Chang Yong Ree, governor of Bank of Korea noted that tokenisation of assets is already underway in Korea, with Korean music and beef being tokenised. These assets, unlike traditional collateral, can be transferred within minutes to serve as collateral.

They also provide individual investment opportunities, enabling owners to embed their rights and profit from the future sale of the asset. For instance, owners have embedded their rights into cattle that were subsequently bred and then sold, with the person whose rights were embedded in the asset benefiting from the sale.

Chang also mentioned that asset tokenisation has the potential to increase demand for tokens by creating an infrastructure that supports token projects, enables cross-border functionality, and provides automatic liquidity.

Privacy issues lowers public interest with digital currencies

Francois Villeroy de Galhau, governor of Banque de France and chair of BIS Board of Directors, commented that while CBDC generate significant interest from politicians, governments and the establishment, it has limited appeal to the public.

The European system has been actively pursuing innovative solutions such as the automated market-maker (AMM) to facilitate the automatic exchange of crypto-assets on blockchains using liquidity pools.
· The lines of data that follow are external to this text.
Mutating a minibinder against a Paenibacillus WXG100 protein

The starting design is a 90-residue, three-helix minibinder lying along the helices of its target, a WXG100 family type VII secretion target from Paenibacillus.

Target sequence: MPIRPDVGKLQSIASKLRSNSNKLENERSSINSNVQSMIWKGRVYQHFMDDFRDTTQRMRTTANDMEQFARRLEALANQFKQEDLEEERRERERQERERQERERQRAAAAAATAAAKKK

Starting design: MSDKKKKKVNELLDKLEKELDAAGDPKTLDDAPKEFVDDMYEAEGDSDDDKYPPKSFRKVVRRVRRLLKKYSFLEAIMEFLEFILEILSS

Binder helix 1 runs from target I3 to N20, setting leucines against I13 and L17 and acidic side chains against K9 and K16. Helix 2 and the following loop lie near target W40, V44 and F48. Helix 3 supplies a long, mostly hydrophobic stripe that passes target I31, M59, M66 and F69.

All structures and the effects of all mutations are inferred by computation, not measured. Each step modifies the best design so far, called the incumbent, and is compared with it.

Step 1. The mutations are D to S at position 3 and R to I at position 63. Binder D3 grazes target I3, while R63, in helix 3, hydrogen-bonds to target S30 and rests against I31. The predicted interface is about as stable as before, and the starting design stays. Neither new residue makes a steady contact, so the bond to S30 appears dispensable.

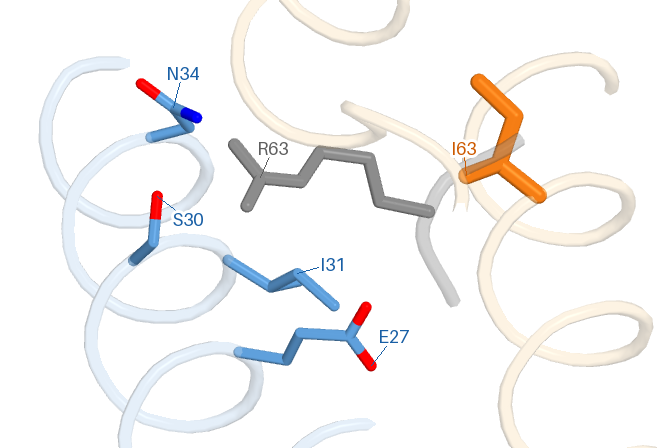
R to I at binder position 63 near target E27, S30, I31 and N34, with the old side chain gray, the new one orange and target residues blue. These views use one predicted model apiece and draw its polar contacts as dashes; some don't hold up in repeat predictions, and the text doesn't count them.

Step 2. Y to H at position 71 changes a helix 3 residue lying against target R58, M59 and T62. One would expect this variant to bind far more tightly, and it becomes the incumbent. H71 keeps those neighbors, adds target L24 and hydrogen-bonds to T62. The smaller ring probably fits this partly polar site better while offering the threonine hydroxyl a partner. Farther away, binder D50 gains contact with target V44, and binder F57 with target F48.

Through AMM, the central bank aims to test the cross-border exchange of a hypothetical digital Swiss franc, Euro and Singapore dollar CBDC.

CBDC serves as a bridge for tokenised securities and will be distributed through commercial banks to ensure financial stability. De Galhau encouraged widespread participation in the adoption of CBDC. However, the European system is cautious about the expanding boundaries for non-bank providers as this will require regulating both banks and non-banks.

Privacy concerns are the main issues for the public regarding a digital Euro. Lagarde emphasised that the central bank has no interest in an individual’s personal data. Banks act as intermediaries and are responsible for what is legally required in terms of money laundering, terrorism, and new-customer onboarding mandates.

Lagarde also noted that financial technology companies show more interest in digital currencies than central banks.

While CBDC may not offer the same level of privacy as physical cash, efforts are being made to explore options that provide a comparable level of anonymity.